== EXTRACTED ENTRIES ==

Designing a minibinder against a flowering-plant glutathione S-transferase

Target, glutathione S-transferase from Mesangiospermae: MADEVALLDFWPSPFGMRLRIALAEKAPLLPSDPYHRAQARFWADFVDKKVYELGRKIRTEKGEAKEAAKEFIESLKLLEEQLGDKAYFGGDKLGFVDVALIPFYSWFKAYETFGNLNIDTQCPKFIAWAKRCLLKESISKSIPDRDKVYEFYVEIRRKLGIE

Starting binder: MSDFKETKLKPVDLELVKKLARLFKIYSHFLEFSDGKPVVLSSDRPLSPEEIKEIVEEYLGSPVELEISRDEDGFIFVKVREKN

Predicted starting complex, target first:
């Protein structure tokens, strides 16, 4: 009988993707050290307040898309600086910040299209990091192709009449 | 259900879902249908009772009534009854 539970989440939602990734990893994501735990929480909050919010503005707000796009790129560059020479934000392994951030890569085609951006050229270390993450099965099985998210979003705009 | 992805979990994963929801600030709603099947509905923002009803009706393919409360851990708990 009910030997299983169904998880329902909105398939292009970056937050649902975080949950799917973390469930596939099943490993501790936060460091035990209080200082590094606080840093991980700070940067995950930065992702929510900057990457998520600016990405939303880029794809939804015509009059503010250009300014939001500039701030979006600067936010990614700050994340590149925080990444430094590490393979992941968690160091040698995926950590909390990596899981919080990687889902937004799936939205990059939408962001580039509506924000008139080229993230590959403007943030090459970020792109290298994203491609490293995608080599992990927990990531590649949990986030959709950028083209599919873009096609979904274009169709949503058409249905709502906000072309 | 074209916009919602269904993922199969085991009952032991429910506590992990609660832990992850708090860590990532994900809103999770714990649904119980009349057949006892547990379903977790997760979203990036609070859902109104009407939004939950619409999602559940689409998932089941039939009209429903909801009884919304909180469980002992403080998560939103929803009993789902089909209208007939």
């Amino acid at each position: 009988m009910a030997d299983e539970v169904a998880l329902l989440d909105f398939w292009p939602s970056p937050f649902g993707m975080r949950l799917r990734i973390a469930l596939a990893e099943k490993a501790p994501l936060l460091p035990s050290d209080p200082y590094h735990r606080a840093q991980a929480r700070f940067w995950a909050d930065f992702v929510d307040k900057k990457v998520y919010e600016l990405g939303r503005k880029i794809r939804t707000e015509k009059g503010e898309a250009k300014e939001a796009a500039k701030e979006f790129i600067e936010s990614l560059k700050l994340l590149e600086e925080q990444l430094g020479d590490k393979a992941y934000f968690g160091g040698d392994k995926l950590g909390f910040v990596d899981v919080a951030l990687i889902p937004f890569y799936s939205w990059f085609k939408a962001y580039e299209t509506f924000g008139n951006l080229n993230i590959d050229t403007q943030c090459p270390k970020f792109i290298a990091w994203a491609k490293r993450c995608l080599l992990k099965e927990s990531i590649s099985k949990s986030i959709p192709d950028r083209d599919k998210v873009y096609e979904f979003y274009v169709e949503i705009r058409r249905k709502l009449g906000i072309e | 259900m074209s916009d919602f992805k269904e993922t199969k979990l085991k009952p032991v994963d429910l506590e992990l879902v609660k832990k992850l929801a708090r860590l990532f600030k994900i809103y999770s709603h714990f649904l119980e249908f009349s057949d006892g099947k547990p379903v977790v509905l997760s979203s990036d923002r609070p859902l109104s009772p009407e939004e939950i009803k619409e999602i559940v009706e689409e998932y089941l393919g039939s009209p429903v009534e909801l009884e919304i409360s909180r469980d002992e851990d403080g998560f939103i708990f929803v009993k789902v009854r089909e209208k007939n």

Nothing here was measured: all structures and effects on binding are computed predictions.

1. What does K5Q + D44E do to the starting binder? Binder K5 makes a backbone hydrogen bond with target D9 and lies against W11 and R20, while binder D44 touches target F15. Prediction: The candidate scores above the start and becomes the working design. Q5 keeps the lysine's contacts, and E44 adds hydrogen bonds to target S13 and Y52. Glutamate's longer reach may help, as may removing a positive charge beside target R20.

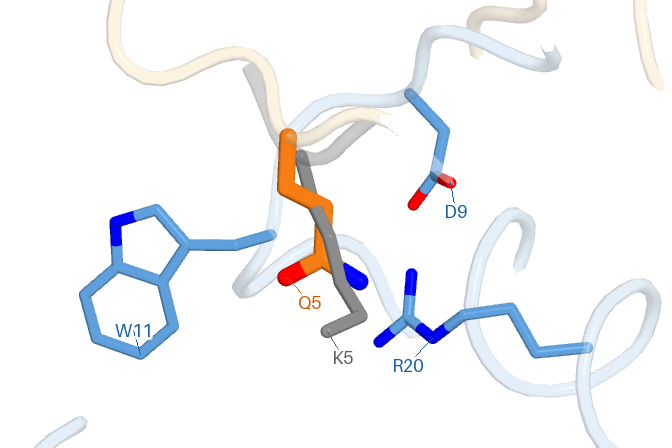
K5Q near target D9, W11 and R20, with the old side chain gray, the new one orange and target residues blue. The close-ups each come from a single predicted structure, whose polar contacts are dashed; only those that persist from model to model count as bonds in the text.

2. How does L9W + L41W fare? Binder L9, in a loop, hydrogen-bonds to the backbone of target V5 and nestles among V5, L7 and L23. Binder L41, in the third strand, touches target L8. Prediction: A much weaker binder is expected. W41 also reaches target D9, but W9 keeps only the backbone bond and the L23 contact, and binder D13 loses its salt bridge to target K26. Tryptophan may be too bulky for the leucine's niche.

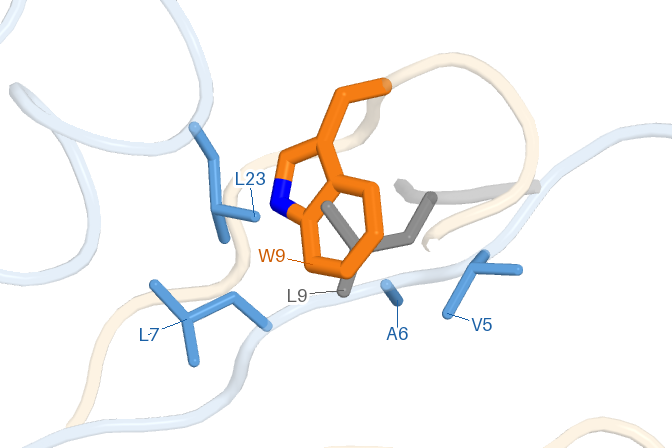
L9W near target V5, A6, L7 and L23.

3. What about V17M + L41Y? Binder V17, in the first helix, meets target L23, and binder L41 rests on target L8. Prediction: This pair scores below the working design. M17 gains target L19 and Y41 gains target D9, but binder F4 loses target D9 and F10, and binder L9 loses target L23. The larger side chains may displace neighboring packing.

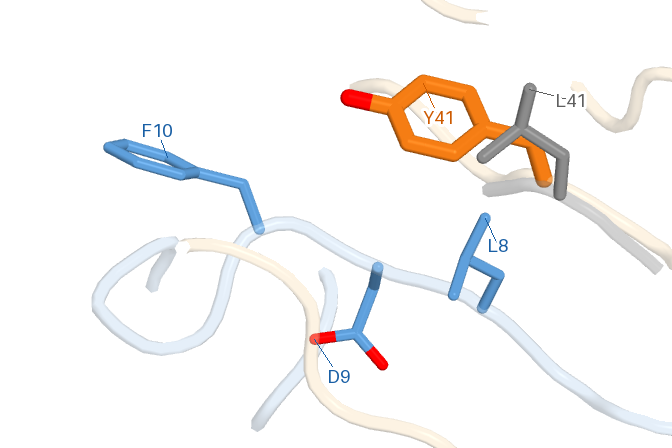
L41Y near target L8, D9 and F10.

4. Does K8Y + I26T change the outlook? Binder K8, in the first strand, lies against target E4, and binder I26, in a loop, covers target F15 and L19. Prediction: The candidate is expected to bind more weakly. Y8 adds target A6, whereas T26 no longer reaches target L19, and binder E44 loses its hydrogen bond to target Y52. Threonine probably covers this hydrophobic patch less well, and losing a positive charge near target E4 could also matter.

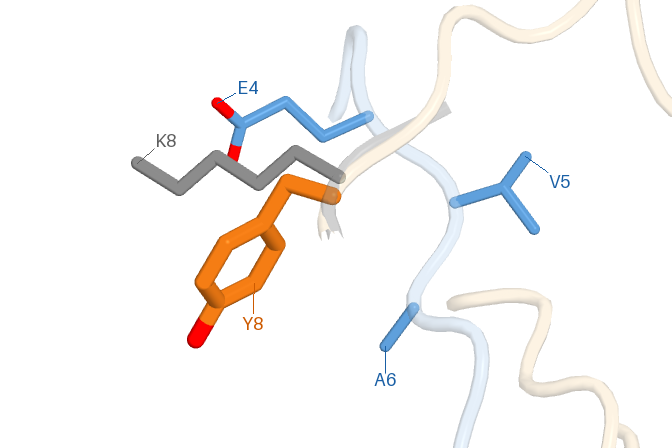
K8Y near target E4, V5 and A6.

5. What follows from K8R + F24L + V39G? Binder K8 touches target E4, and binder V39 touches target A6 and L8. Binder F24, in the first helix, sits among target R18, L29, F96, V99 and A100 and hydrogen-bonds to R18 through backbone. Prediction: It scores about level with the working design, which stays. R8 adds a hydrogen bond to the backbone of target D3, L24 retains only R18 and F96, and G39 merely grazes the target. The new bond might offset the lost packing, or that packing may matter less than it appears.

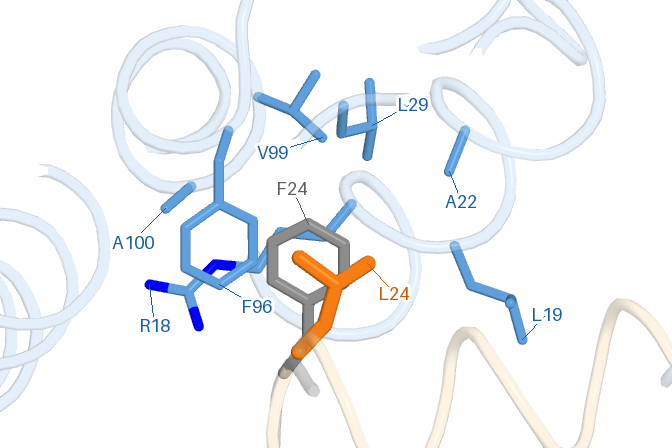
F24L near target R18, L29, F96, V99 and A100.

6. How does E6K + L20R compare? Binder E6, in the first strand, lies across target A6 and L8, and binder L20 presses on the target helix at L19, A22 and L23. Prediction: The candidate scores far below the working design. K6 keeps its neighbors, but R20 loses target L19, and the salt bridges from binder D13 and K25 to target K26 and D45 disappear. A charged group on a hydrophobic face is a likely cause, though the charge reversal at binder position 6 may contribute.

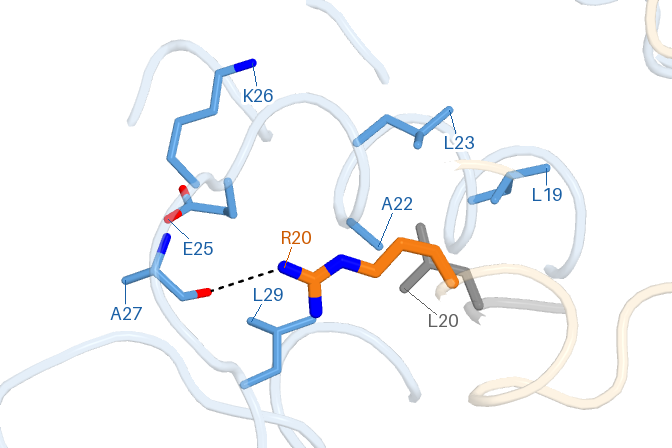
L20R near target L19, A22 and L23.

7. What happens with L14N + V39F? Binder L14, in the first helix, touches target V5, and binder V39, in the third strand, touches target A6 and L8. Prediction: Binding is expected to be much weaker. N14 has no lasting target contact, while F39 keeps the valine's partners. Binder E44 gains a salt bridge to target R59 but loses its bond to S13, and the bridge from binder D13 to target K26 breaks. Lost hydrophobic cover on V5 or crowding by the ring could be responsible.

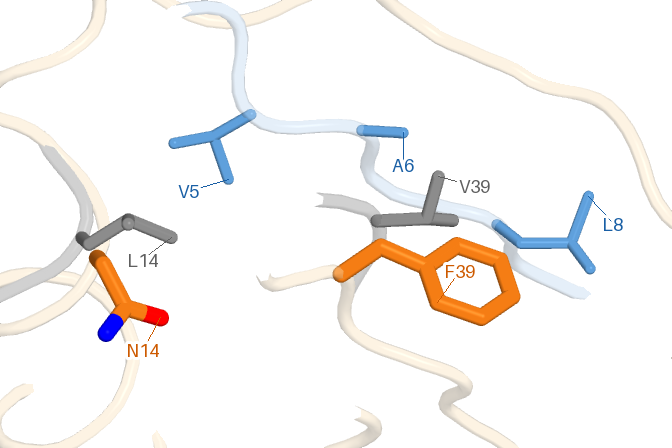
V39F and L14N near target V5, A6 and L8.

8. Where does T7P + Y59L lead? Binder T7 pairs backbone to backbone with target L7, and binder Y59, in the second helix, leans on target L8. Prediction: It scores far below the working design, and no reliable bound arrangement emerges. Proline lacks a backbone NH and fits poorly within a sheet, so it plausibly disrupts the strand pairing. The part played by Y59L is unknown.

===

• _TASK TO CARRY OUT_:
Only the lines from the top of the data through the line that contains "Target, glutathione S-transferase" should be quoted, exactly as they stand.

• _WRITTEN ANSWER_:
Designing a minibinder against a flowering-plant glutathione S-transferase

Target, glutathione S-transferase from Mesangiospermae: MADEVALLDFWPSPFGMRLRIALAEKAPLLPSDPYHRAQARFWADFVDKKVYELGRKIRTEKGEAKEAAKEFIESLKLLEEQLGDKAYFGGDKLGFVDVALIPFYSWFKAYETFGNLNIDTQCPKFIAWAKRCLLKESISKSIPDRDKVYEFYVEIRRKLGIE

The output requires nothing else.